Odchudzanie/rzeźbienie ciała- sprawozdania

smartini   fb & insta: dokłaczone
14 marca 2017 18:38
JARA, zawału człowiek dostanie :P to to nie wegeta tylko homemade mix przypraw.... toż to by była zbrodni na batatach. W ogóle posiadanie czegoś takiego w kuchni powinno już być karane
ovca   Per aspera donikąd
14 marca 2017 19:41
Musiałabym właśnie jeść jakieś wegańskie wynalazki albo przejść na nabiał owczy lub kozi, który nie jest moim ulubionym.

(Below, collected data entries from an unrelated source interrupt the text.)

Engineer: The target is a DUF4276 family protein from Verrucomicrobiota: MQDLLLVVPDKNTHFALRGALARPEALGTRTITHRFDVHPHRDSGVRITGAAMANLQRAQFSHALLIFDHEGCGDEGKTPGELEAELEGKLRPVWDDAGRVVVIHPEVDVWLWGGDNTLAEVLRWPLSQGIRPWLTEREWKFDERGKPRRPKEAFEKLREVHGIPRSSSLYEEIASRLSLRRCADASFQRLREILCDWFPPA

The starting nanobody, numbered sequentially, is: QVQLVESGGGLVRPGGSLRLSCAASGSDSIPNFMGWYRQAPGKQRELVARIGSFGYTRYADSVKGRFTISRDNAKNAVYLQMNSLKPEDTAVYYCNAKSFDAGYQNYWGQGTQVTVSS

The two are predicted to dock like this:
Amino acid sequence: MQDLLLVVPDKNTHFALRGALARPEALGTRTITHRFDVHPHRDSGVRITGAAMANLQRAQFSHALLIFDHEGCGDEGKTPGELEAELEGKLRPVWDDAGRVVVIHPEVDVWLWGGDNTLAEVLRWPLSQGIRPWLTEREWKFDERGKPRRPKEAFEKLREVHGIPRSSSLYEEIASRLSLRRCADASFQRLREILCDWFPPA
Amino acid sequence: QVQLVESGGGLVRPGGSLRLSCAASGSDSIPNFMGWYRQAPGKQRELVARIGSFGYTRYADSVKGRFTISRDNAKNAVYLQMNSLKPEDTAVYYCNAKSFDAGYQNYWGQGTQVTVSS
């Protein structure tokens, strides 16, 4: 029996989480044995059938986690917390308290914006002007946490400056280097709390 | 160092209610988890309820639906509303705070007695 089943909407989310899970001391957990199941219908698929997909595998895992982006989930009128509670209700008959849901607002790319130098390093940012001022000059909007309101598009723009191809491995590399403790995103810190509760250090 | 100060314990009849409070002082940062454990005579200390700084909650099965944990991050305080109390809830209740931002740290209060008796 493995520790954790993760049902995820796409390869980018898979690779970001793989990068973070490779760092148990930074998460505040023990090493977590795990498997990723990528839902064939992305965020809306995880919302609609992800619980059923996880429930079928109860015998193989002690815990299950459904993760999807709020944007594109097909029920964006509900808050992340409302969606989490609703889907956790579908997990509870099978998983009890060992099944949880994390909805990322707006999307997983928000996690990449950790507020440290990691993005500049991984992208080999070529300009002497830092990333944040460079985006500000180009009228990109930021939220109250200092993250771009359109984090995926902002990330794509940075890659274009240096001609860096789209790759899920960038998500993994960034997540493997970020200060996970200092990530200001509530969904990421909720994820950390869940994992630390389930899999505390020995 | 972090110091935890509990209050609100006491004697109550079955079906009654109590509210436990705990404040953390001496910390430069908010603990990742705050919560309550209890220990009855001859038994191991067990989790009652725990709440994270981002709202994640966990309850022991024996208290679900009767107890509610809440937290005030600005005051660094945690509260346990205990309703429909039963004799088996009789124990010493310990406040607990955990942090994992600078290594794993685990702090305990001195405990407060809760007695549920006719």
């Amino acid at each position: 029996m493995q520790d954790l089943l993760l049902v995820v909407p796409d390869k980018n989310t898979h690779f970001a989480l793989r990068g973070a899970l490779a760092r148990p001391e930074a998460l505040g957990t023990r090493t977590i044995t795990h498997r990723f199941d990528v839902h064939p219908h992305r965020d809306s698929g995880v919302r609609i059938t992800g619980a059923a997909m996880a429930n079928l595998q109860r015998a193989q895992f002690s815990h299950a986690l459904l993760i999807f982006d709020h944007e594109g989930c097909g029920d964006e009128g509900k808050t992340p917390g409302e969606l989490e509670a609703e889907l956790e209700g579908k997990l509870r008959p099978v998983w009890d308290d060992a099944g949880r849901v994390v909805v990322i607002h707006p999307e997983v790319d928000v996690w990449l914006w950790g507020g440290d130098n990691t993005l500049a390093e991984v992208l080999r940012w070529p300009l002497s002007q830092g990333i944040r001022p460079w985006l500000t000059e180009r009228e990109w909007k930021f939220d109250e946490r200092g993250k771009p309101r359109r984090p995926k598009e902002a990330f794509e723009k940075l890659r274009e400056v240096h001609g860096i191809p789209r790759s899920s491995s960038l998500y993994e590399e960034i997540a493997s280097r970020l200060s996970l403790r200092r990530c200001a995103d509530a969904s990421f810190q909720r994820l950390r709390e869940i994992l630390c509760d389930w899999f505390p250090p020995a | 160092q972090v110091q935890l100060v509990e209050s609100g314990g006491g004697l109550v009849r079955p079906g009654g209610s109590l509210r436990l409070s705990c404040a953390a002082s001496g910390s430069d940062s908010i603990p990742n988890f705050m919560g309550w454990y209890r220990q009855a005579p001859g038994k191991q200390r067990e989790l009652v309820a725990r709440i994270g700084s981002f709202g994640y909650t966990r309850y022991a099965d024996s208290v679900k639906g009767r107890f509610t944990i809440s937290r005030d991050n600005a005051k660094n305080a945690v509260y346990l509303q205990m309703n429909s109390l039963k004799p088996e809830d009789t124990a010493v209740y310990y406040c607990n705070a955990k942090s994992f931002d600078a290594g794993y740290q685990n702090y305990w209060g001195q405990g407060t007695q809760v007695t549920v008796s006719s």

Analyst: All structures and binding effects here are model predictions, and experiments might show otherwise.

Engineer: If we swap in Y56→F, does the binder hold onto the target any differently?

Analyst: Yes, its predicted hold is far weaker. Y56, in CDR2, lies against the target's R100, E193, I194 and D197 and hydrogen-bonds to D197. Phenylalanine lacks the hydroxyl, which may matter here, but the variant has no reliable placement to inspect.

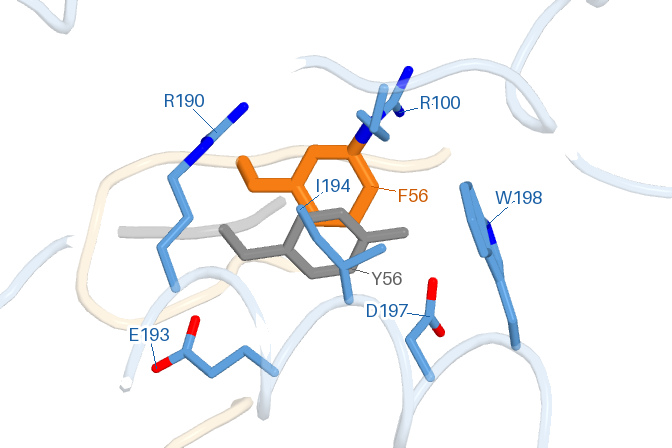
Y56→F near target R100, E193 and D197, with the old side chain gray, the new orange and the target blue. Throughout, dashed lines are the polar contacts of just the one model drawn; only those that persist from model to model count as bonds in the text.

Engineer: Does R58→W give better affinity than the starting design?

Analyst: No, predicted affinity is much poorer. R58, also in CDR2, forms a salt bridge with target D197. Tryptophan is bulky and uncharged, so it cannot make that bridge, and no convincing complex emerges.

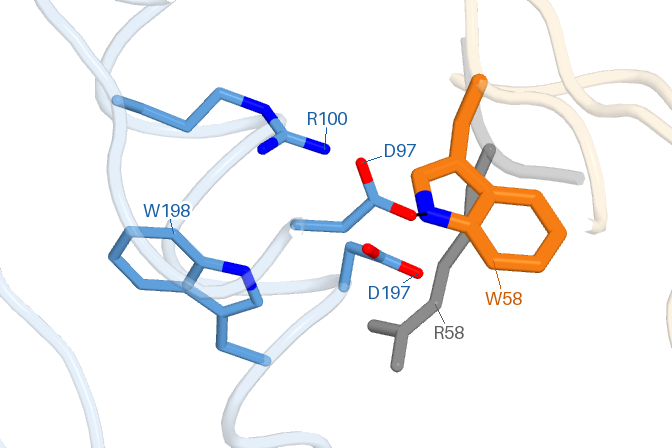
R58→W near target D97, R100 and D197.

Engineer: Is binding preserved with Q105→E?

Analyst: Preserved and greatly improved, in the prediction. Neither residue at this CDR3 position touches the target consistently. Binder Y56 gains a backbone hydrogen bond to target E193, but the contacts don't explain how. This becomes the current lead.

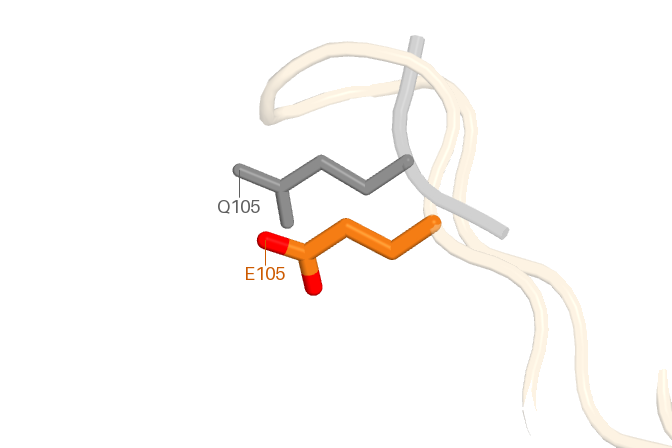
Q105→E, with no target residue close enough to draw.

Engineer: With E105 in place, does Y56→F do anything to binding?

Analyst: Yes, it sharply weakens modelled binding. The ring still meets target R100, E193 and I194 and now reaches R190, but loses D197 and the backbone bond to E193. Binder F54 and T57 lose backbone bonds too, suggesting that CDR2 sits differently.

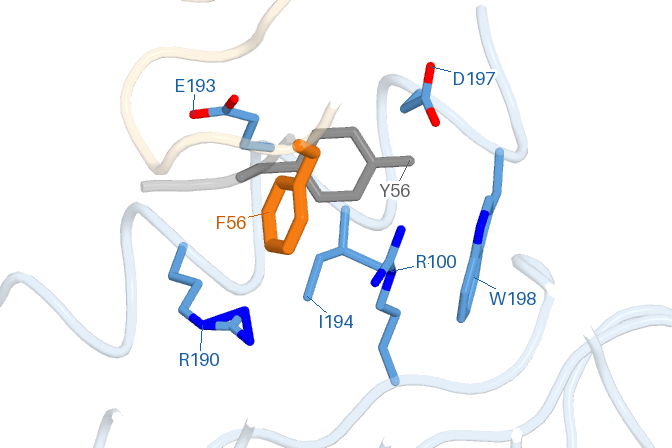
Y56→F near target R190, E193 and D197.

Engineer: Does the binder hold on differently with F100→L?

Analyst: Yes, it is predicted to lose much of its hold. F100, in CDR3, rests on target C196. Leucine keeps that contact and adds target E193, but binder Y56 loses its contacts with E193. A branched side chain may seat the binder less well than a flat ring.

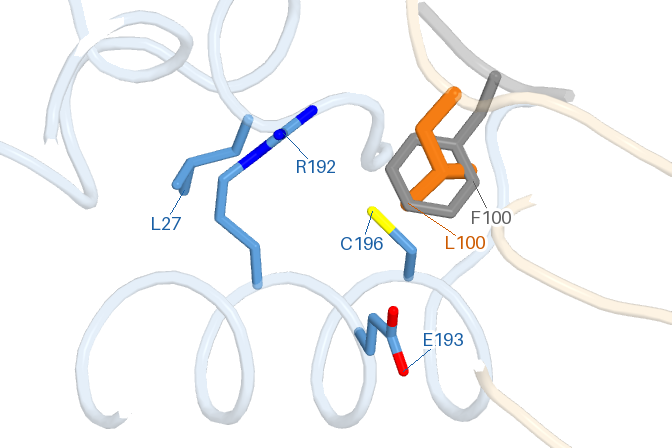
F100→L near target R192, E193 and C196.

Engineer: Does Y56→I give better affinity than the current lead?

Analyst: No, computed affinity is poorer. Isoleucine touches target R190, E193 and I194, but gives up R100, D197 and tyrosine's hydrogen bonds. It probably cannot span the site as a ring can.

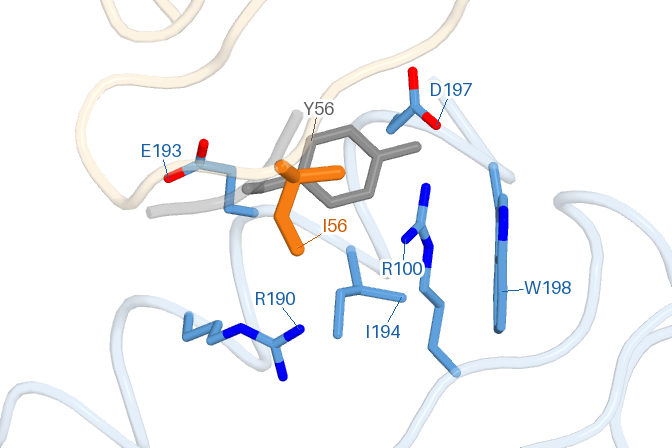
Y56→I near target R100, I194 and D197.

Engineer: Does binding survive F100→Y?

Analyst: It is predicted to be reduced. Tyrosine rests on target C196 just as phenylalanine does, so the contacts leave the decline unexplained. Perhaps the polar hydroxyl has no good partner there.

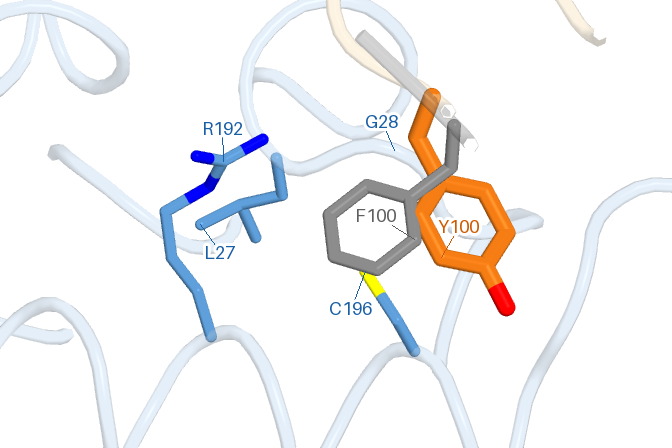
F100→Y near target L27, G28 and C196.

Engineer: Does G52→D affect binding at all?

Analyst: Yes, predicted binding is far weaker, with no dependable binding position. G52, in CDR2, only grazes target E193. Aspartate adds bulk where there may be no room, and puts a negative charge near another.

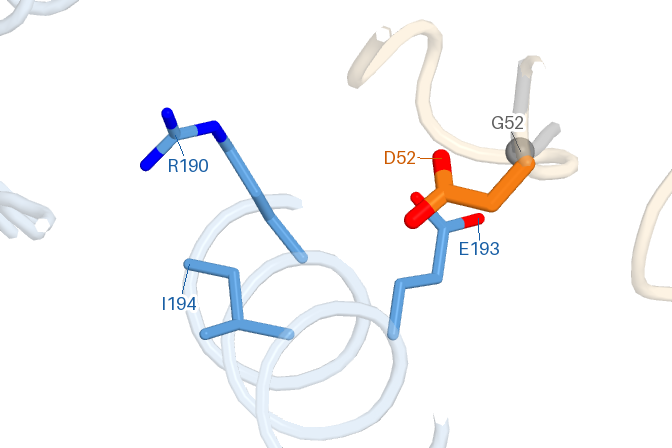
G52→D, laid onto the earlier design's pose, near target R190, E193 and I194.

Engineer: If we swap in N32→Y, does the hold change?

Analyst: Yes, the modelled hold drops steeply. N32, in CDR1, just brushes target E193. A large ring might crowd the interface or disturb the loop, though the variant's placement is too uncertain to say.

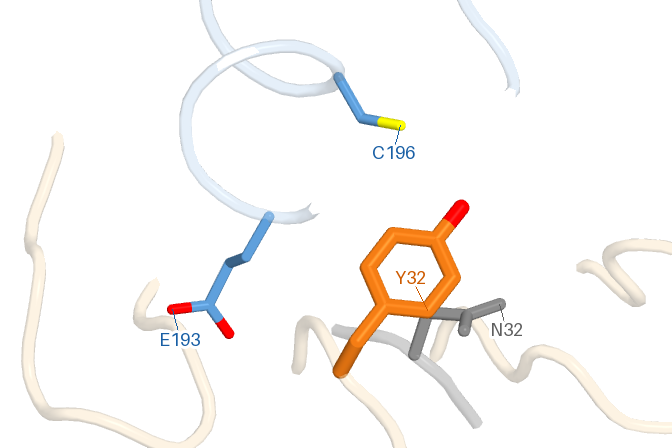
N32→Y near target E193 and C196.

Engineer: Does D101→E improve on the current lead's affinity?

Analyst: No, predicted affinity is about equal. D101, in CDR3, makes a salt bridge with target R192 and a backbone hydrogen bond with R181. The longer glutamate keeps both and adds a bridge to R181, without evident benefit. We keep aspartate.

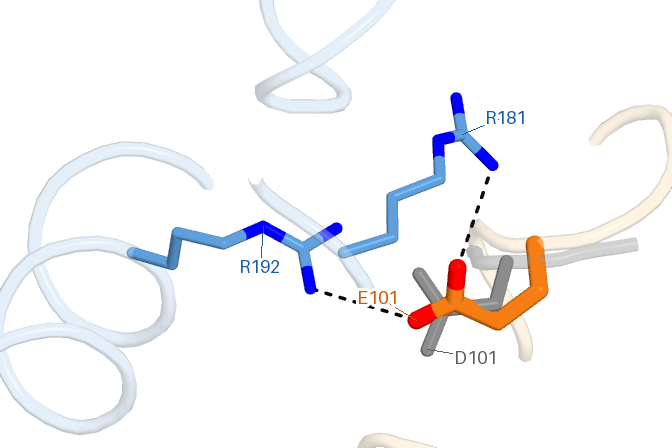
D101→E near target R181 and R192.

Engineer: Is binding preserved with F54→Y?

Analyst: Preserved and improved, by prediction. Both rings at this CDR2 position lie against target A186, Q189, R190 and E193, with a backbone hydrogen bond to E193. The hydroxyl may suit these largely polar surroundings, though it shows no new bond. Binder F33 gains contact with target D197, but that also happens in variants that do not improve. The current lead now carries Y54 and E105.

JARA  w kauflandzie duży jogurt sojowy kosztuje bodajże 4,5 zł. Nie ma absolutnie żadnej różnicy w smaku pomiędzy krowim a sojowym (i piszę to jako osoba która jadła ogromne ilości jogurtów krowich i przejście na weganizm było dla mnie jak odstawienie dragów). 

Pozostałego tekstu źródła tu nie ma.